Since financial year 2018/19, infrequent drivers – i.e. those who do not drive more than 15,000 km per year, have been rewarded with a bonus in their cost calculation.

Since 1 January 2020, uvex group fleet management has placed an even greater focus on fuel consumption and the CO2 emissions this generates with the introduction of the current Guidelines on the Use of Company Vehicles. More fuel-intensive vehicles (4-wheel drives, SUVs, more powerful engines) naturally mean significantly higher contributions payable by employees or a need to settle for a lower specification vehicle.  

An overview illustrated by the traffic light system shows anyone acquiring a new vehicle the positive impact of low fuel consumption on sustainability and the resultant cost advantages and disadvantages, thereby encouraging drivers to opt for a vehicle with the lowest possible fuel consumption. 

Since 1 January 2020, the guidelines indicate that the larger the tyre (18”-20”), the higher the fuel consumption and resultant CO2 emissions. Consequently, a bonus is granted for vehicles with a tyre diameter of only 15”-17”. 

Encouraging alternative mobility

To promote mobility alternatives, where car users have a credit balance below their additional contribution budget, they are encouraged to apply for a "JobRad" - a company bicycle or eBike - or to take up the offer of an annual season ticket for public transport as alternatives. 

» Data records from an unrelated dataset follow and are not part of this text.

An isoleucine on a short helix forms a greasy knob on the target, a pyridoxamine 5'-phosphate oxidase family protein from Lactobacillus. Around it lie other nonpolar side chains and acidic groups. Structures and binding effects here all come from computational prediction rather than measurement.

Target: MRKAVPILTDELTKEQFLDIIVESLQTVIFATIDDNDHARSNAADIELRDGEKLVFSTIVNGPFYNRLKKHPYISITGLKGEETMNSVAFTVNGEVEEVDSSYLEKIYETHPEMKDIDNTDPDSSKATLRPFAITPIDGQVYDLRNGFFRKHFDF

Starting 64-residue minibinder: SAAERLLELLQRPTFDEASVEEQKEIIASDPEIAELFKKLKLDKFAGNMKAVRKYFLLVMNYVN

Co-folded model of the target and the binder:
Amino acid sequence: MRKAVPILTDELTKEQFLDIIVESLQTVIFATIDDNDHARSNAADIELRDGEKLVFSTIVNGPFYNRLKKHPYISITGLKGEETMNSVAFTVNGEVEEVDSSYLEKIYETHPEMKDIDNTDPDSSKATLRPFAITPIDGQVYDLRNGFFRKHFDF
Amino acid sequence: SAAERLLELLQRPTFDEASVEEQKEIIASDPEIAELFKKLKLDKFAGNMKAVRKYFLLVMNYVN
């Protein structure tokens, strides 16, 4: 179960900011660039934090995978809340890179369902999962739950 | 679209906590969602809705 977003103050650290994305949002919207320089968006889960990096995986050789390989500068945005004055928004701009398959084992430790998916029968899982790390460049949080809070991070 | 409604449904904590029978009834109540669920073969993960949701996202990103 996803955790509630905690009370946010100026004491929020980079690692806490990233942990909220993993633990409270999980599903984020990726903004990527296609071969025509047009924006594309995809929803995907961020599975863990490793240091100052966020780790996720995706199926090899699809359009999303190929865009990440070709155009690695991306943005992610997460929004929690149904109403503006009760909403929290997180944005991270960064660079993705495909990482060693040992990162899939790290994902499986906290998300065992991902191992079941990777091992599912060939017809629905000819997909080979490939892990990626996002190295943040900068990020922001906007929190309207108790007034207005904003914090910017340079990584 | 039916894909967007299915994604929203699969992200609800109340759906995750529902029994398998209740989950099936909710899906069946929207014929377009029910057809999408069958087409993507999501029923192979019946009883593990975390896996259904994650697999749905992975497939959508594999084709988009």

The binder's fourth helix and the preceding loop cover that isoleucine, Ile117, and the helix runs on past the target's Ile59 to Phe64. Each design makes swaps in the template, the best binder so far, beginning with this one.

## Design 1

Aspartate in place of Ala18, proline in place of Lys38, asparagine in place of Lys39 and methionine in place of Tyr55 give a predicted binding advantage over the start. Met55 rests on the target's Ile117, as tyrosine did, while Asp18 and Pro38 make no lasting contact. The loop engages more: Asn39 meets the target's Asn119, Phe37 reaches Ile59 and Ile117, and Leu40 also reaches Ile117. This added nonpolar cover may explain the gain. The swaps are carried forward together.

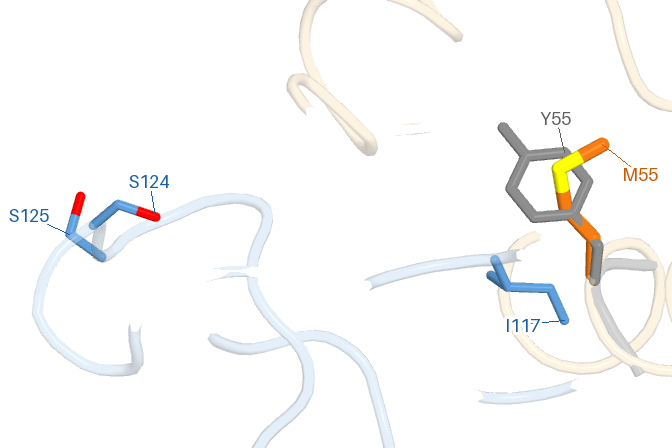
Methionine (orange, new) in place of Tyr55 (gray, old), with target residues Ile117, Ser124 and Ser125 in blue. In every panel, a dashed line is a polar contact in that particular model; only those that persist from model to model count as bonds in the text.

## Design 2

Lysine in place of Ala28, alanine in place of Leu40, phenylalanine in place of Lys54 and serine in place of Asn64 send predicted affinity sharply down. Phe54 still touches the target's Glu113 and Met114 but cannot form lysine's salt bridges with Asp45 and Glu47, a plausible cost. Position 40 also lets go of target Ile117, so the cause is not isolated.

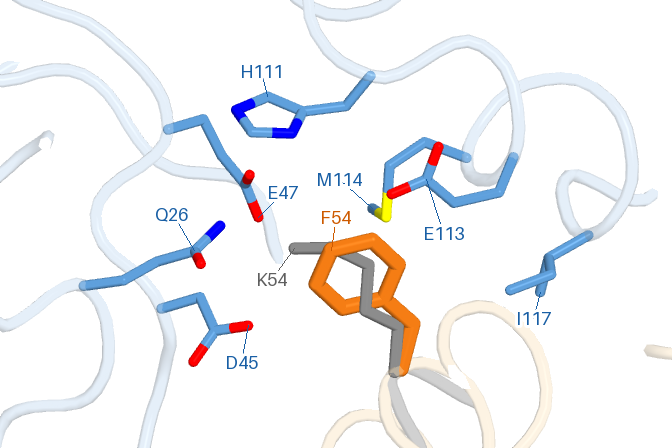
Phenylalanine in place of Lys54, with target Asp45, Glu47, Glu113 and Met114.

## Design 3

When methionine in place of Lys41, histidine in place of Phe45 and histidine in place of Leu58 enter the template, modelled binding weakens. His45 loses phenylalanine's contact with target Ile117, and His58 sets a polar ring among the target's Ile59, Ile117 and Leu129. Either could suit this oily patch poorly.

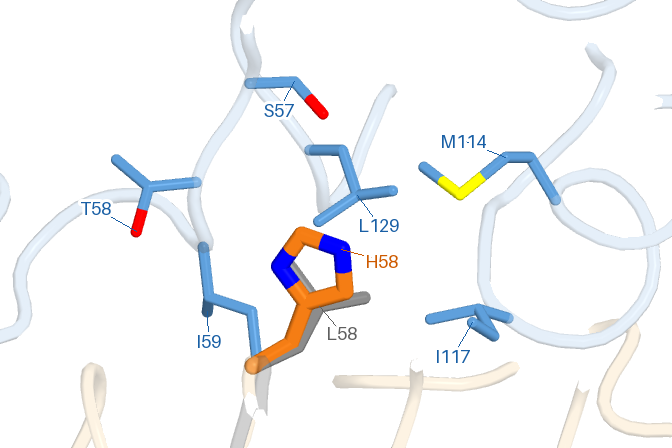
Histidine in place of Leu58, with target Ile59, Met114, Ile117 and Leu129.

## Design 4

With this mobility offering, the uvex group is aiming to reduce the number of kilometres its employees drive per year by encouraging them to adopt more environmentally friendly alternatives to private transport.

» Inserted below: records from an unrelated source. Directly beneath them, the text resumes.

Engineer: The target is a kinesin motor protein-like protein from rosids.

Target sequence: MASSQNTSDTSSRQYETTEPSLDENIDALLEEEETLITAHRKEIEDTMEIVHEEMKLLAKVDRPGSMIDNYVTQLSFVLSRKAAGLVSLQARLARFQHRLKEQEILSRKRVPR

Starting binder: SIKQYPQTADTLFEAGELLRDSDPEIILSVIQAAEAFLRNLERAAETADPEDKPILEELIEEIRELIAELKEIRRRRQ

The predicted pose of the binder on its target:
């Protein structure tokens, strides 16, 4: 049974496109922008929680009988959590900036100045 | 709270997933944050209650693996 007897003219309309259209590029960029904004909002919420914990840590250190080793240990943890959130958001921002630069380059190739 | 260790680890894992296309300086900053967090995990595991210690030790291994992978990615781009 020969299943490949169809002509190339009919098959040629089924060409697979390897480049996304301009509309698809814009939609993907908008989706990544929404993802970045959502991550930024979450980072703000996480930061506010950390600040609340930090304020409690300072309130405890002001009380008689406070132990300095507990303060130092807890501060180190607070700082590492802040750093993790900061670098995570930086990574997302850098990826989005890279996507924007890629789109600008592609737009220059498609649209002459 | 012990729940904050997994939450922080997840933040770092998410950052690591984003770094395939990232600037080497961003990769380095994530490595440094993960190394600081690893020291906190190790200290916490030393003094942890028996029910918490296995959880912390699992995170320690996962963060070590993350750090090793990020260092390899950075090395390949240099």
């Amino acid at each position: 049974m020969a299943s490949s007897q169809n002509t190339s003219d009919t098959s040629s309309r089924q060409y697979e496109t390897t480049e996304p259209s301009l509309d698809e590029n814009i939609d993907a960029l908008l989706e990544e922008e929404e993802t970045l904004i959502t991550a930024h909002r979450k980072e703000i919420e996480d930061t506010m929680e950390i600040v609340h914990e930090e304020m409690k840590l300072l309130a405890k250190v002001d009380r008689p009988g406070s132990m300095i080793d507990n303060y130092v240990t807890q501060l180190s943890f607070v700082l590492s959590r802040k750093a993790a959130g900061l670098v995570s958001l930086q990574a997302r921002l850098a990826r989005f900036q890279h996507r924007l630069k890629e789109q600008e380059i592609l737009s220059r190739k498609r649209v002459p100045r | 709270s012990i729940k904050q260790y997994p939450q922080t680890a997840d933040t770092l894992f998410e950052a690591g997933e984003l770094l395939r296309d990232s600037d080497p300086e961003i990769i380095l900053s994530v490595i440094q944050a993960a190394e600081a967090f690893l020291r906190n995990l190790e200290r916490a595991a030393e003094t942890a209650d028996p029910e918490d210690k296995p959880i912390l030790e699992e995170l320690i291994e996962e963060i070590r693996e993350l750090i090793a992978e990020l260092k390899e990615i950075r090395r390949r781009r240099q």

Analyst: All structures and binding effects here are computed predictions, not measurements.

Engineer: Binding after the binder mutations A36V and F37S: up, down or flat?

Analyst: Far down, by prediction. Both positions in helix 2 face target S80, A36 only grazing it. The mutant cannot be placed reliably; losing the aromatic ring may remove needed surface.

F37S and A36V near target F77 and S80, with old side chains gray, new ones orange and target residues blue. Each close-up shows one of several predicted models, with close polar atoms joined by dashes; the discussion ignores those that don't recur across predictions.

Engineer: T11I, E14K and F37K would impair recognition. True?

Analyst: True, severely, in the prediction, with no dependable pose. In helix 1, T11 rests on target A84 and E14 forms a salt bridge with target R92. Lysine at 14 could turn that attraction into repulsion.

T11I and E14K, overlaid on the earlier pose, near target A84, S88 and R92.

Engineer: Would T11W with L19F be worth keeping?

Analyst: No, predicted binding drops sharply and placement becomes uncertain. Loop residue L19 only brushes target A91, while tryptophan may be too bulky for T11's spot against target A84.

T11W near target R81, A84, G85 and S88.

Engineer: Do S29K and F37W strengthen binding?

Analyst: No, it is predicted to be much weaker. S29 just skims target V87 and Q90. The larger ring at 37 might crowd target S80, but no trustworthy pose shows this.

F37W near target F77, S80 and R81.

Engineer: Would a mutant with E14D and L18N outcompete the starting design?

Introduction of digital communication leads to reduction in mileage

The consistent expansion of digital communication options and mobile working arrangements for employees have successfully minimised the number of journeys made by company cars, in turn reducing harmful emissions.
As a result, in financial year 2021/2022, overall mileage reduced by a total of 16% compared with the pre-pandemic 2018/2019 financial year.